Speaking as someone who's been doing stats and ML for a while now, the AI act is pretty good. The compliance burden falls mostly on the companies big enough to handle it.
>Because the AI act was mostly written to address issues with ML products and services. It was mostly done before ChatGPT happened, so all the foundation model stuff got shoehorned in.
It's not an excuse. Anybody with half a working brain should've been able to tell that this was going to happen. You can't regulate a field in its infancy and expect it to ever function.
>The compliance burden falls mostly on the companies big enough to handle it.
You mean it falls on anyone that tries to compete with a model. There's a random 10^25 FLOPS compute rule in there. The B300 does 2500-3750 TFLOPS at fp16. 200 of these can hit that compute number in 6 months, which means that in a few years time pretty much every model is going to hit that.

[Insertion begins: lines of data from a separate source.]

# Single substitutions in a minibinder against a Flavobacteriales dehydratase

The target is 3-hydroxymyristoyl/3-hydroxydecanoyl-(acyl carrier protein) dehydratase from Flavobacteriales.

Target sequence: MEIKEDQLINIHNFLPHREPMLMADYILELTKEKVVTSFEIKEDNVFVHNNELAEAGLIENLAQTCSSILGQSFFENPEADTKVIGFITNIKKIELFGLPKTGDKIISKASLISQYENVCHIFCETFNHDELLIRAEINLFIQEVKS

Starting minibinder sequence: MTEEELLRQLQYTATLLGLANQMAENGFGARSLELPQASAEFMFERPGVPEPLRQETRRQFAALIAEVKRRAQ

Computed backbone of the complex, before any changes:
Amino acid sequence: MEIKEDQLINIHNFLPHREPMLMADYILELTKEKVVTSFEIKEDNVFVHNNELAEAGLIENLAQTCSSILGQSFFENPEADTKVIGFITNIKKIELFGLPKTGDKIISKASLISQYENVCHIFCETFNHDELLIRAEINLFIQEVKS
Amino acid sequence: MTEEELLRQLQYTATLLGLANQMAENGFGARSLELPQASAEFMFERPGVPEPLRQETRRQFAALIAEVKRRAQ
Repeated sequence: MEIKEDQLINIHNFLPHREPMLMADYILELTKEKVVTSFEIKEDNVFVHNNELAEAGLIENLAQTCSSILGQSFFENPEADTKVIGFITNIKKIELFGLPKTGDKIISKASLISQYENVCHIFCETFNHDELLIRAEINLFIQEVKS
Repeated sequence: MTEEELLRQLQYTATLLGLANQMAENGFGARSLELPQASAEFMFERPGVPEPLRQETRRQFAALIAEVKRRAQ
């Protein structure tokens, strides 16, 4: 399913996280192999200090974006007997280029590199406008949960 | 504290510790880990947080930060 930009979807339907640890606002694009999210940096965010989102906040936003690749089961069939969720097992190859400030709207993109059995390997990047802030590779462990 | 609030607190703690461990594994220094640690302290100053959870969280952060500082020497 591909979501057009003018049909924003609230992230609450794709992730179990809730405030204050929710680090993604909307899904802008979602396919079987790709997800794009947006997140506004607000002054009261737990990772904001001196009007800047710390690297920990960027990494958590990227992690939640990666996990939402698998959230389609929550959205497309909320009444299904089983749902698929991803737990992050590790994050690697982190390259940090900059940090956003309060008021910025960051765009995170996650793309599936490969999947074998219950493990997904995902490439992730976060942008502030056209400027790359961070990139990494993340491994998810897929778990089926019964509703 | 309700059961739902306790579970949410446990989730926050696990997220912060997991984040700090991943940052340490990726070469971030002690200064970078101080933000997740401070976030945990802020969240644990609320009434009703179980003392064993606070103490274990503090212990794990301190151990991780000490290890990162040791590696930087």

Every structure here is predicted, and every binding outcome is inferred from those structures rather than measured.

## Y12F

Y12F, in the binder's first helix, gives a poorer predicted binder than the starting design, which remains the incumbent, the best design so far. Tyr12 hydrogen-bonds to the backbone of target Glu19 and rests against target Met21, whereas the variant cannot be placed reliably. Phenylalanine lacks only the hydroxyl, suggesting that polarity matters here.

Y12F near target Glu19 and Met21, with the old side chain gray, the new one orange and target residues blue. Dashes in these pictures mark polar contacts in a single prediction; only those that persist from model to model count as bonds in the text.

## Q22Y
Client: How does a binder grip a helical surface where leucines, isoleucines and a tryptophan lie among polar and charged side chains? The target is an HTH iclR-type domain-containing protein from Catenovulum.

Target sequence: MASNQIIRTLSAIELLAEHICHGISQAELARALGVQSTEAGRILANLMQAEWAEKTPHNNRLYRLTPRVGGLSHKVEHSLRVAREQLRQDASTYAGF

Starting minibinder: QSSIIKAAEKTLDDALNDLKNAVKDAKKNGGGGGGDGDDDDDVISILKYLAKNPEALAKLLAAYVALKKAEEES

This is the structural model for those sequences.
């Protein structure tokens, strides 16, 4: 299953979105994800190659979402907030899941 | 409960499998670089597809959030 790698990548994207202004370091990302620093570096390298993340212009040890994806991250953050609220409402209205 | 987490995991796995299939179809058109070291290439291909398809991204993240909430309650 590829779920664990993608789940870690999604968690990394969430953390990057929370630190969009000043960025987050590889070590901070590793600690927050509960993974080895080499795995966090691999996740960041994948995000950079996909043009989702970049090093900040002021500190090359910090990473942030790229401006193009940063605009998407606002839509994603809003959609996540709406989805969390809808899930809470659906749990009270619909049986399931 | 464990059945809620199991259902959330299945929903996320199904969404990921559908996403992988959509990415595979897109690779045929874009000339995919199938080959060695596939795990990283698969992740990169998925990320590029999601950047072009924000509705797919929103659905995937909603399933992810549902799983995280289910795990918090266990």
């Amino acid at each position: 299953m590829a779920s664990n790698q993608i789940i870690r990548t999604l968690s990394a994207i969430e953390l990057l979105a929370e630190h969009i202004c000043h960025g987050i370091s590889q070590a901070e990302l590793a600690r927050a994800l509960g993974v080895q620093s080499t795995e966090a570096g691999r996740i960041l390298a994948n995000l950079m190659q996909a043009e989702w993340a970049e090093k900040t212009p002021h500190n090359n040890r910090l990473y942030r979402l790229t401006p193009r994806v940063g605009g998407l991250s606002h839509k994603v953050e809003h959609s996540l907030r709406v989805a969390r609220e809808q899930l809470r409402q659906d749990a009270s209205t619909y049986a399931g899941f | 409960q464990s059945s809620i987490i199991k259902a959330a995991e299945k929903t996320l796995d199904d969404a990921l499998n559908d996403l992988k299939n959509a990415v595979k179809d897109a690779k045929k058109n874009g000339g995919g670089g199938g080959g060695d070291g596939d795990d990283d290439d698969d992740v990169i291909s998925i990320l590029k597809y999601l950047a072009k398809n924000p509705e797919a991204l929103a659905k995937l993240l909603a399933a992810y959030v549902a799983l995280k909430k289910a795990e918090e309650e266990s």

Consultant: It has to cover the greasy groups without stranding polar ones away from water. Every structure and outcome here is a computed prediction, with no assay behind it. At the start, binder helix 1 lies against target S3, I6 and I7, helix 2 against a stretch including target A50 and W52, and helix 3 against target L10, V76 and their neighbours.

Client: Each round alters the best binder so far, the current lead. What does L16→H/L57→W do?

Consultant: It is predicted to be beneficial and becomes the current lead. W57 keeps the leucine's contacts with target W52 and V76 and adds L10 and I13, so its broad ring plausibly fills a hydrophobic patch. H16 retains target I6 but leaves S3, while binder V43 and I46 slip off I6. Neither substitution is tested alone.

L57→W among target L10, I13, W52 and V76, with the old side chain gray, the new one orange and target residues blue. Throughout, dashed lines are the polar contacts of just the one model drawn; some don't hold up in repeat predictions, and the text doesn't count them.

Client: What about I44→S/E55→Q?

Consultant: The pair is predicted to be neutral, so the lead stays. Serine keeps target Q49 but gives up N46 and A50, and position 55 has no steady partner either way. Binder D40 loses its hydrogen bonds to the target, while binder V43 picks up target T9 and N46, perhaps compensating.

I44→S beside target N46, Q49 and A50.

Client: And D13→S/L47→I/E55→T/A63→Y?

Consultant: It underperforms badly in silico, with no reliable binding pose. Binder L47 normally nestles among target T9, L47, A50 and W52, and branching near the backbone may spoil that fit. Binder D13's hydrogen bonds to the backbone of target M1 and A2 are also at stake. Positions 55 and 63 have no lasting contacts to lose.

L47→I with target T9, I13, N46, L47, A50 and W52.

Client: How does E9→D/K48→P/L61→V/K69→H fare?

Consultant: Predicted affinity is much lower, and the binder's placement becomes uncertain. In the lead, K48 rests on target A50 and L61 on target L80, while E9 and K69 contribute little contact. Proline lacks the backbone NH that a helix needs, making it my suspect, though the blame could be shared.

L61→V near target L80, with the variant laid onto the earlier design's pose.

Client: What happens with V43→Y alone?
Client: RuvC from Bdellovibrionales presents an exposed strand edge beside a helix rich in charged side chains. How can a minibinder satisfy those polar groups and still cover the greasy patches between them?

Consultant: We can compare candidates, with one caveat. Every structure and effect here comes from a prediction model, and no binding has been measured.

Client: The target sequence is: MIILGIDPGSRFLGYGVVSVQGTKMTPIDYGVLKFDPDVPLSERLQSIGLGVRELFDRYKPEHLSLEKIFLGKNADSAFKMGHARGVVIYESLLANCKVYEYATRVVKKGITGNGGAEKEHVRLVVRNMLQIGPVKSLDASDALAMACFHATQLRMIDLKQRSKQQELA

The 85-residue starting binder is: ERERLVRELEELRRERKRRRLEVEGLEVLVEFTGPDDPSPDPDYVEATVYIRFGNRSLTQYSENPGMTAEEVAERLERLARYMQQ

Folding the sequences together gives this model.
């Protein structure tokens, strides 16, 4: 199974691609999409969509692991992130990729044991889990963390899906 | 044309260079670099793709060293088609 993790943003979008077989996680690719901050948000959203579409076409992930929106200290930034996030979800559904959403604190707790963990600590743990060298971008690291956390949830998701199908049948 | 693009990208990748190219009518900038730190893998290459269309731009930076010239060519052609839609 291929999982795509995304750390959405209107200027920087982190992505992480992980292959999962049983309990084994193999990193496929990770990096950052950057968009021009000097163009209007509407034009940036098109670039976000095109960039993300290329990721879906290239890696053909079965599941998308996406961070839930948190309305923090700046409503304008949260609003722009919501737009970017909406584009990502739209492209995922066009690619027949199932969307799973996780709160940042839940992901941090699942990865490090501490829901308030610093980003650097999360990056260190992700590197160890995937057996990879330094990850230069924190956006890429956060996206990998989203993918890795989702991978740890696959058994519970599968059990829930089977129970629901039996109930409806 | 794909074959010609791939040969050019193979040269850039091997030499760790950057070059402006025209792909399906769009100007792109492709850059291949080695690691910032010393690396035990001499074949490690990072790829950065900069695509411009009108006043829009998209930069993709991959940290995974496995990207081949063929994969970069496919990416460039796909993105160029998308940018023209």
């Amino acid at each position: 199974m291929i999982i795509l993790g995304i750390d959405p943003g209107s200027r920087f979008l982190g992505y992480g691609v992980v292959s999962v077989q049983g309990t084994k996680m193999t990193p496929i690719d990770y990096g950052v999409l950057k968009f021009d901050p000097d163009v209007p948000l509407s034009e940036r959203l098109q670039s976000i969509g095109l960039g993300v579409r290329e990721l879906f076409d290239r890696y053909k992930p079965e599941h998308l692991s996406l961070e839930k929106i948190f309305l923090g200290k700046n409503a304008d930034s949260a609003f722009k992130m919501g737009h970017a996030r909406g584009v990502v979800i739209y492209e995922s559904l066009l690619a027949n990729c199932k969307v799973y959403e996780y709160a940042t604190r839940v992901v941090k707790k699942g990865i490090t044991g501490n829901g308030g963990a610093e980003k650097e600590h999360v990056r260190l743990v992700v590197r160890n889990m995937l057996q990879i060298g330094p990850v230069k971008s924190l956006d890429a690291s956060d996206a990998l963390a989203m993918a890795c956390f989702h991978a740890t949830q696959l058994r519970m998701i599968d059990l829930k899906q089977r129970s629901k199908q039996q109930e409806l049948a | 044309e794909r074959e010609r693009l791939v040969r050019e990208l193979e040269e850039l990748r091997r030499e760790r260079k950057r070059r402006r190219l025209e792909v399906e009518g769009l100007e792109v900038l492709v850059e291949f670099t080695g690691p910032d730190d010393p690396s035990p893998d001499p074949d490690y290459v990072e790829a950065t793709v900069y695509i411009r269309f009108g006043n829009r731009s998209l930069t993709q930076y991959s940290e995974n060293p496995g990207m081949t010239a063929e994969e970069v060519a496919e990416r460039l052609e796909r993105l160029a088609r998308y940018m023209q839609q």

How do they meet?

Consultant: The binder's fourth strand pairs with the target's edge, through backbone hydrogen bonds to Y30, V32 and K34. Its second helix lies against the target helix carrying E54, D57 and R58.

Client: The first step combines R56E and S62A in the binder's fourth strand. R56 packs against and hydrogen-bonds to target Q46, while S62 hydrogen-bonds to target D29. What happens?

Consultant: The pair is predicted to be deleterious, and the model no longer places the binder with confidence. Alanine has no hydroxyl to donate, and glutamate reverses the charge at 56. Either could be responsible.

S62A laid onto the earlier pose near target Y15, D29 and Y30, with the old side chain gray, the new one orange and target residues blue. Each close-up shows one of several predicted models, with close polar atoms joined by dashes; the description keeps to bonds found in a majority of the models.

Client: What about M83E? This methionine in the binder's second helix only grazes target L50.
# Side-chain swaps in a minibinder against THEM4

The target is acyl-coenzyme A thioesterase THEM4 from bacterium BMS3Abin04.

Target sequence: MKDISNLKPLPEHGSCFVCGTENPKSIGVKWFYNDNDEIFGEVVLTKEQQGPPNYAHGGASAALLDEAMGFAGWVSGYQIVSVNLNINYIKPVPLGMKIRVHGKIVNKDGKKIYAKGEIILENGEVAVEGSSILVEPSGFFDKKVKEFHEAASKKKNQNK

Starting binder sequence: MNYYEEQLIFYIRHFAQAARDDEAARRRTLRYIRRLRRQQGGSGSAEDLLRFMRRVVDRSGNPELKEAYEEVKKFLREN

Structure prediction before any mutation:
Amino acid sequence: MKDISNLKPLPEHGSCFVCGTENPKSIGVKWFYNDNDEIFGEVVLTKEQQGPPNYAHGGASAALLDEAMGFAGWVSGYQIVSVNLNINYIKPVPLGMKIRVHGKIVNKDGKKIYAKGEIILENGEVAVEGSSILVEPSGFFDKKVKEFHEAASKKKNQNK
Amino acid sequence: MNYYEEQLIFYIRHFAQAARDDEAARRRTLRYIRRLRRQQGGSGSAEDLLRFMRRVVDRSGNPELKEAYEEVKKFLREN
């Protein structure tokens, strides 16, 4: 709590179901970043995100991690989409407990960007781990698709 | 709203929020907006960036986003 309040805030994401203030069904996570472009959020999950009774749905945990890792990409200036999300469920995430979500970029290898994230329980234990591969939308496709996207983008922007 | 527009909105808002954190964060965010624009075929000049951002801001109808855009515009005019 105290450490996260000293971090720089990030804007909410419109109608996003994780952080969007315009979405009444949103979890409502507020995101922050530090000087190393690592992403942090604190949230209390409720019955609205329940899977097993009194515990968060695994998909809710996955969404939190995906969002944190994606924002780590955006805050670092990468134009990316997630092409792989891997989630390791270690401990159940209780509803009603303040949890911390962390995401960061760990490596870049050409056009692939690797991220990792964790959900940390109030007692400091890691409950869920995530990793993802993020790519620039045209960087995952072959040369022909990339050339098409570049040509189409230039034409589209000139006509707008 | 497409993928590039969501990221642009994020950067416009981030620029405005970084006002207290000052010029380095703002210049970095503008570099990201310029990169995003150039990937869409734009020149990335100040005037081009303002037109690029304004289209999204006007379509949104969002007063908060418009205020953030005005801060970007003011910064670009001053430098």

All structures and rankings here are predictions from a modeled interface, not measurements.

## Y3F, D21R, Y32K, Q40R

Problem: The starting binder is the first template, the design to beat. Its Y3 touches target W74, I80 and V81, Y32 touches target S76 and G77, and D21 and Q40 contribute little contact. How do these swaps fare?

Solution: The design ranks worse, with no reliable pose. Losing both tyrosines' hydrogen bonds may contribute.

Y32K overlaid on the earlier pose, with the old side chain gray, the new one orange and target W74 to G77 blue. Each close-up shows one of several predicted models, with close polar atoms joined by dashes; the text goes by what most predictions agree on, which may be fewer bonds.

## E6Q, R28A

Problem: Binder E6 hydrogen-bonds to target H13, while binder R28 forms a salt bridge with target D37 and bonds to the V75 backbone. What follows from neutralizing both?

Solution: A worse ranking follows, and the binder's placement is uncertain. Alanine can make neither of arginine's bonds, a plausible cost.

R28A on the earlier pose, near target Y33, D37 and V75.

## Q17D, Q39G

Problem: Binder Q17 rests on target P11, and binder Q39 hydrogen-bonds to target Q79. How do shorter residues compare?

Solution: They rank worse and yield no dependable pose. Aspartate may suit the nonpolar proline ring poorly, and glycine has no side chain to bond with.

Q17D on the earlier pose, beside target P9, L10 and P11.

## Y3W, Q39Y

And if somebody figures out fp8 training then it would only take 10 of these GPUs to hit it in 6 months.
The copyright rule and having to disclose what was trained on also means that it will be impossible to have enough training data for an EU model. And this even applies to people that make the model free and open weights.
I don't see how it is possible for any European AI model to compete. Even if these restrictions were lifted it would still push away investors because of the increased risk of stupid regulation.
> It's not an excuse. Anybody with half a working brain should've been able to tell that this was going to happen. You can't regulate a field in its infancy and expect it to ever function.
As I said, the core of the AI act was written about supervised ML, not generative ML, as generative ML wasn't as big a deal pre Chat GPT.
> You mean it falls on anyone that tries to compete with a model. There's a random 10^25 FLOPS compute rule in there. The B300 does 2500-3750 TFLOPS at fp16. 200 of these can hit that compute number in 6 months, which means that in a few years time pretty much every model is going to hit that.
As I also said, the foundation model stuff (including this flops thing) is incredibly stupid. I agree with you on this, but my point is that the core of the AI act was supposed to cover the ML systems built since approx 2010.
> The copyright rule and having to disclose what was trained on also means that it will be impossible to have enough training data for an EU model. And this even applies to people that make the model free and open weights.
Again, you're talking about generative stuff (makes sense given the absurdly misleading name now) whereas I'm talking about the original AI act, which I read well before ChatGPT happened.
The training data thing is a tradeoff, like copyright is far too invasive (IMO) and it's good to be able to use this information for other purposes. However, I personally would be super worried about an ML team that couldn't tell me what data went into their model. Like, the data is core to all ML/AI approaches so that lack of understanding would make me very sceptical of any performance claims.
Lets be real, the AI companies don't want to say what's in their models because of the rampant copyright infringement, not because of any technical incapability.
What kind of apps do you people use that are so dangerous? Does the computer zap you if you misuse the app or what?